Although the description states it must be used on tribal or civilized planets, it may also be used on a planet that has animal life so long as there are no other sentient beings in the system. To control which species will become sentient on a wild planet, make sure that a creature of that species is closest to the monolith when you place it. You can not use it if a Space empire has ever had a colony on the planet. One cannot use the monolith on Earth.

The Monolith can be placed anywhere on the planet, even on water!

When a civilization is formed, it is very easy to take over and gain a very valuable enemy homeworld. This makes it a good idea to use a monolith on a planet and then take the planet over when the planet reaches space stage. Using this on a purple spice planet will inevitably lead to a purple spice homeworld that you should take over, a great way to get vast amounts of wealth.
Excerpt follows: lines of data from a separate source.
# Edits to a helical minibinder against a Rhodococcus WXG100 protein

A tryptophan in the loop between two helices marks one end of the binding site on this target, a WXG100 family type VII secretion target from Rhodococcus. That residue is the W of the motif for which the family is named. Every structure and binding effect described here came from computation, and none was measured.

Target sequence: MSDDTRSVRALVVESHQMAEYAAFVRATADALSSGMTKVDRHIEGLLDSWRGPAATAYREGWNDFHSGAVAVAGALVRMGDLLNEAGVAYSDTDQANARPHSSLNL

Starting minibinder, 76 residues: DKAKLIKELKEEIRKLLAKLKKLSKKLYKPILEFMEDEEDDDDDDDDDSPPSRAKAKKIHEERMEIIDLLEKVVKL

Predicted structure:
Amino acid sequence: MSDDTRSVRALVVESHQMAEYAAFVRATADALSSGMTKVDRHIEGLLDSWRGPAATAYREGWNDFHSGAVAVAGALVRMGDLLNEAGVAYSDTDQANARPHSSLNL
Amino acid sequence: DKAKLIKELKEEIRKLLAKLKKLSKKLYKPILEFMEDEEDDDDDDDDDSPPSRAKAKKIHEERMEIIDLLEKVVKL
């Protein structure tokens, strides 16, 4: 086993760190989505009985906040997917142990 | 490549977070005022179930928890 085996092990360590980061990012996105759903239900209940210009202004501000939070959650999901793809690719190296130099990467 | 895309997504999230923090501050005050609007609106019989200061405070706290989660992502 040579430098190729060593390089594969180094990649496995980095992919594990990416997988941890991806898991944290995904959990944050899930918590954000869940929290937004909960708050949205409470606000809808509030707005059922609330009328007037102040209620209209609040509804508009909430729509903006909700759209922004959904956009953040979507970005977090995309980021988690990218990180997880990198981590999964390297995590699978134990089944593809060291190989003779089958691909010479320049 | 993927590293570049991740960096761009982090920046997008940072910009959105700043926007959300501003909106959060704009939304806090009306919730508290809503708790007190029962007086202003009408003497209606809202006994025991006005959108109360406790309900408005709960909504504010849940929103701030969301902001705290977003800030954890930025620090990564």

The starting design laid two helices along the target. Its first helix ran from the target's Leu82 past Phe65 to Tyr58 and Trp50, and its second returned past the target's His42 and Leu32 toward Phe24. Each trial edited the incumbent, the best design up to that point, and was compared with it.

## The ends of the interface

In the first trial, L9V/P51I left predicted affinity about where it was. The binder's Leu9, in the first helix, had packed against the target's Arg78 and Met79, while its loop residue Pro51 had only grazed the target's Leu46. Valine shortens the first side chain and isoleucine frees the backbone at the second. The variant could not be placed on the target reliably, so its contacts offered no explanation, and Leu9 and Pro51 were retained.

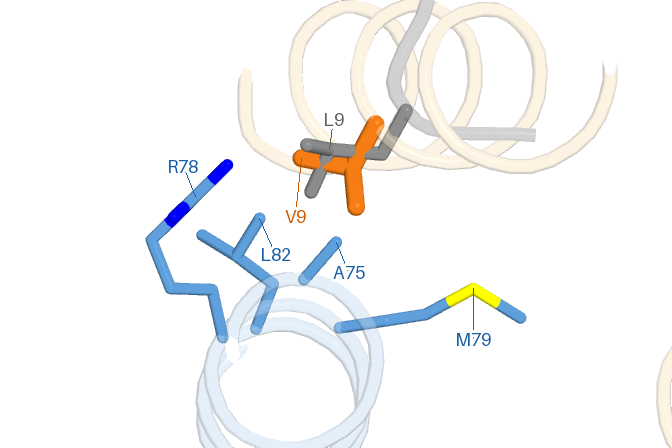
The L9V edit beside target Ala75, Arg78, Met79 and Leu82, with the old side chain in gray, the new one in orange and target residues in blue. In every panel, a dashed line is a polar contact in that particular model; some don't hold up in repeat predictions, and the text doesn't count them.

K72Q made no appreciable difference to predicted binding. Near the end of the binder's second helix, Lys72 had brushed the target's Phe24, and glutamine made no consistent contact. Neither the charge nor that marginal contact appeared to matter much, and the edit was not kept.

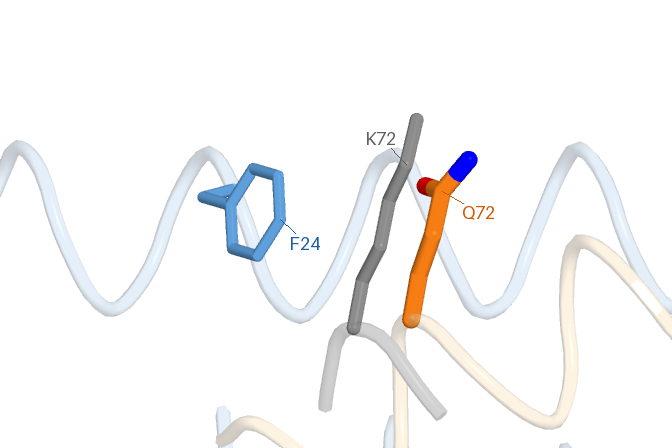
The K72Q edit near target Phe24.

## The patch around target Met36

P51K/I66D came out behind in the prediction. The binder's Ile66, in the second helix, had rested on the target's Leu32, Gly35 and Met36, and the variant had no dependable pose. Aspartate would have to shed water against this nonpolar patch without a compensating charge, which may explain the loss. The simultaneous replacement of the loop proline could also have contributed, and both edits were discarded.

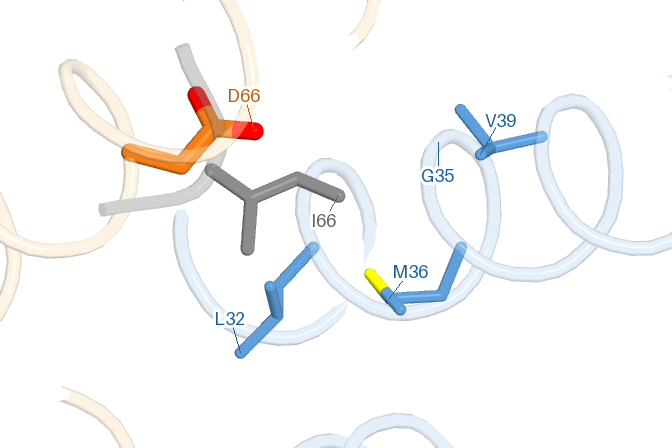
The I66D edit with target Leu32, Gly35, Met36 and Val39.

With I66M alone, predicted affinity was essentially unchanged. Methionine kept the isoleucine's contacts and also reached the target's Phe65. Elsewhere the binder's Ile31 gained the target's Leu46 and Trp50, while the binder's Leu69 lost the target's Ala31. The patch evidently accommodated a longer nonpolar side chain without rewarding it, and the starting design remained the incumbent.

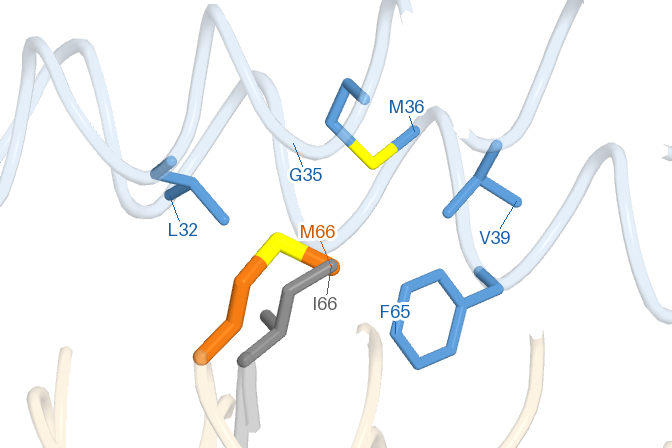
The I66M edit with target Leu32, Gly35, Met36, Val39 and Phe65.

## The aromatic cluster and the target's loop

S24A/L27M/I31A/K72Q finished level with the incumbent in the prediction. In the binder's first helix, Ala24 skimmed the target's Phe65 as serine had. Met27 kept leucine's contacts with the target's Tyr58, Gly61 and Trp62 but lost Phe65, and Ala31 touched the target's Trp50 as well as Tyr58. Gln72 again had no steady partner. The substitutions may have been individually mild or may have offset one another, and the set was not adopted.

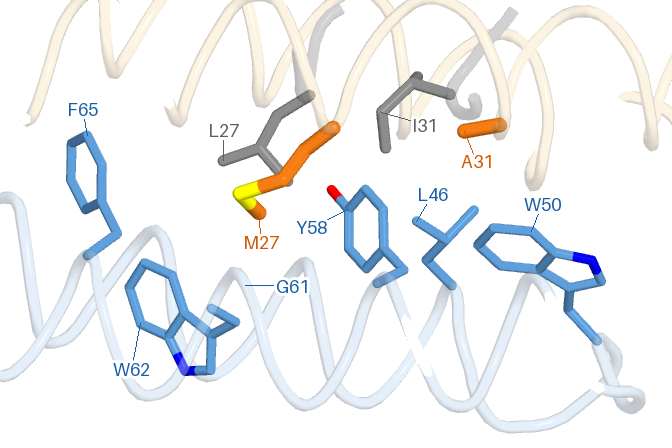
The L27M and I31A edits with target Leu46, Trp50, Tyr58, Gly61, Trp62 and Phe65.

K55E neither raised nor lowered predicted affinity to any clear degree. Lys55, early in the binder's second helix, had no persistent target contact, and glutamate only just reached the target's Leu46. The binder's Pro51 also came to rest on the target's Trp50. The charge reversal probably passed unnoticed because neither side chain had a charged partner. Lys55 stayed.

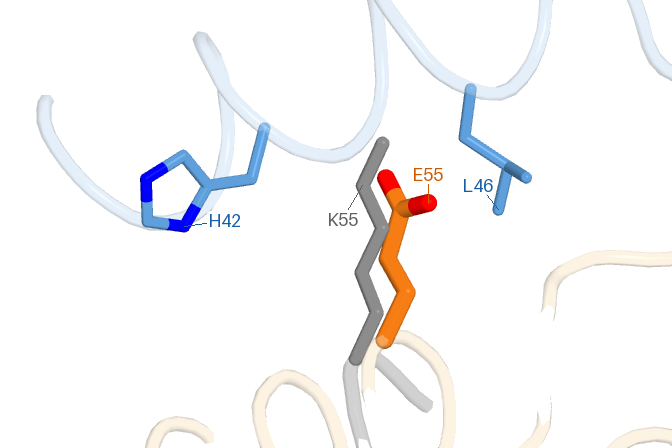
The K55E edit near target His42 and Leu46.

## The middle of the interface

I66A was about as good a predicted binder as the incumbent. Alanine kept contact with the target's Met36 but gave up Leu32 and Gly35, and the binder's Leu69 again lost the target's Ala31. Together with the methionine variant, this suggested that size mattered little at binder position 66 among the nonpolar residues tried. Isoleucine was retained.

This tool uses purchased ammunition.

This requires the Traveler 2 or the Zoologist 2 badge.


This tool can be purchased in the following locations:

Your Empire : §500,000
Scientist Empire : §250,000
Shaman Empire : §250,000
Trader Empire : §300,000
Zealot Empire : §250,000


  • The monolith concept originates from Arthur C. Clarke and Stanley Kubrick's 2001: A Space Odyssey, in which mankind's early ancestors were given intelligence from a mysterious black monolith.
  • In a cut scene from the film adaptation, these monoliths were explained to be Von Neumann probes, self-replicating machines which are theorized would be used by extremely advanced civilizations to search for life in the universe. Von Neumann probes would explore the universe in a systematic way, and would communicate back to their home civilization upon finding evidence of life.
  • It is further speculated that if a Von Neumann probe encountered primitive, non-sentient life it might be programmed to lie dormant on that planet, either silently observing the evolution of that planet's life or actively guiding its evolution or making contact. The Von Neumann probe would then be re-activated when the civilization it was observing reached a certain level of technology, for example space flight, in order to make contact.
  • It is this possible application of the Von Neumann probe which is explored in Stanley Kubrick's 2001: A Space Odyssey in the guise of Monoliths, although the explanation of their use was ultimately removed to add to their mystery, and also in Spore.